Task objective:
Pull every line containing "nanobody" from the entries.

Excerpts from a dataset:
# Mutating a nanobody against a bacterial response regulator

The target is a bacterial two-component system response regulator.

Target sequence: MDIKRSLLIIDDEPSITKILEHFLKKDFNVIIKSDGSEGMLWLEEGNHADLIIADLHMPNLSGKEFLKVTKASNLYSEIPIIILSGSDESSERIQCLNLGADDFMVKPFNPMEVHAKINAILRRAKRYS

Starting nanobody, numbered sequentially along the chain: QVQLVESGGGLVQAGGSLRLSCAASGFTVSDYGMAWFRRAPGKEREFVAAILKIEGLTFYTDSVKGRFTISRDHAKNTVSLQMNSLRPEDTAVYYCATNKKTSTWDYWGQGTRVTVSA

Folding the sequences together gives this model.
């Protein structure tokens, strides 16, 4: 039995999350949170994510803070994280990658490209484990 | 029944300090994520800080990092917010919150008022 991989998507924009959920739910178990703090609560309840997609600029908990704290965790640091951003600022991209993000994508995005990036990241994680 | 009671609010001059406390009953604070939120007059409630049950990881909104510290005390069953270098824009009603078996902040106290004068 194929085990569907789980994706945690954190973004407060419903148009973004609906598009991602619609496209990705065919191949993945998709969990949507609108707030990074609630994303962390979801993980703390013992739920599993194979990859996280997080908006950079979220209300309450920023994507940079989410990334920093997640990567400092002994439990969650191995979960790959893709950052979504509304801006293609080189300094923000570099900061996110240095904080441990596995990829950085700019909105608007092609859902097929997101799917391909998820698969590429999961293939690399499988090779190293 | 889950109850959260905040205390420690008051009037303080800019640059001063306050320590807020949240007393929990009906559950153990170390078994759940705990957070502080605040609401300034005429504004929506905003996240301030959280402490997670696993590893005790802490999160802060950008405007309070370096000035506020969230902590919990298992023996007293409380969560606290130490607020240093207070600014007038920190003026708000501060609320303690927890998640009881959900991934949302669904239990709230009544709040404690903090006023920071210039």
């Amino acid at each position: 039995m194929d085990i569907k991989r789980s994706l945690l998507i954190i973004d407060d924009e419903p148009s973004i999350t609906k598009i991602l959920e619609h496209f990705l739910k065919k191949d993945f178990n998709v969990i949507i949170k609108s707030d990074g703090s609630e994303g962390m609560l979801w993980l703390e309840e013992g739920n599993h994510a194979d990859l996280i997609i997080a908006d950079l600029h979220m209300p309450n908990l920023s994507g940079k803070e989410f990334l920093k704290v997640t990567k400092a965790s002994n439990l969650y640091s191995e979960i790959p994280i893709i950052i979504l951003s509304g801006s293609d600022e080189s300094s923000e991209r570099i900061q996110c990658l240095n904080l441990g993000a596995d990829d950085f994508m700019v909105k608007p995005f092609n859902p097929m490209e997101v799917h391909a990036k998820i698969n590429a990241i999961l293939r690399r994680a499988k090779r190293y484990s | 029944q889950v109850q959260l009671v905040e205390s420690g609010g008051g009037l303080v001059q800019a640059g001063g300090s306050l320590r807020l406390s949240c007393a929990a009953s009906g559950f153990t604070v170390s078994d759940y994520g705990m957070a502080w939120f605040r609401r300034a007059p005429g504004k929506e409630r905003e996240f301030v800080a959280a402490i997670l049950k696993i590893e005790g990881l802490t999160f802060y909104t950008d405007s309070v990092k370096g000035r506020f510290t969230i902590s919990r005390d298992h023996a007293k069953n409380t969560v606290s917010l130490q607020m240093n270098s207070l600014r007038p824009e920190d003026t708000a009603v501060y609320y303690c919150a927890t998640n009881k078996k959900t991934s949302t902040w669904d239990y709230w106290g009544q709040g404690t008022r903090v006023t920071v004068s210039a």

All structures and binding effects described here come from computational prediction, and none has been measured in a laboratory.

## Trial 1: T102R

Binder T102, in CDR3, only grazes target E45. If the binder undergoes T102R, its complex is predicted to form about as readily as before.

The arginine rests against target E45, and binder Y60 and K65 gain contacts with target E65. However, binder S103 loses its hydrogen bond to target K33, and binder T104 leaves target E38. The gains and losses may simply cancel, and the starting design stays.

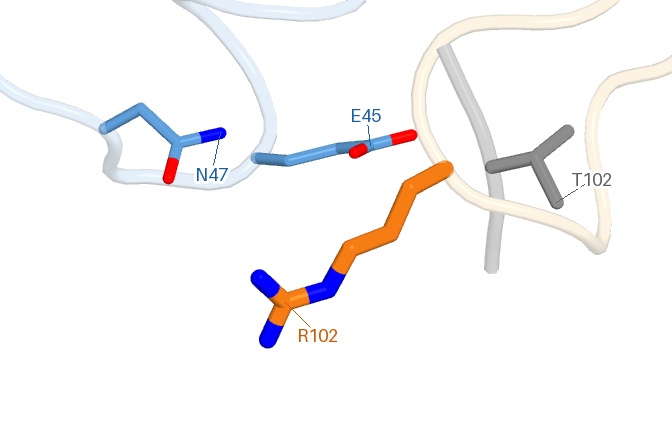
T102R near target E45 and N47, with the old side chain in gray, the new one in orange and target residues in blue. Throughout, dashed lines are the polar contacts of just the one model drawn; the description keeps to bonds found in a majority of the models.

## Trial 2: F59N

Reply:
# Mutating a nanobody against a bacterial response regulator
Starting nanobody, numbered sequentially along the chain: QVQLVESGGGLVQAGGSLRLSCAASGFTVSDYGMAWFRRAPGKEREFVAAILKIEGLTFYTDSVKGRFTISRDHAKNTVSLQMNSLRPEDTAVYYCATNKKTSTWDYWGQGTRVTVSA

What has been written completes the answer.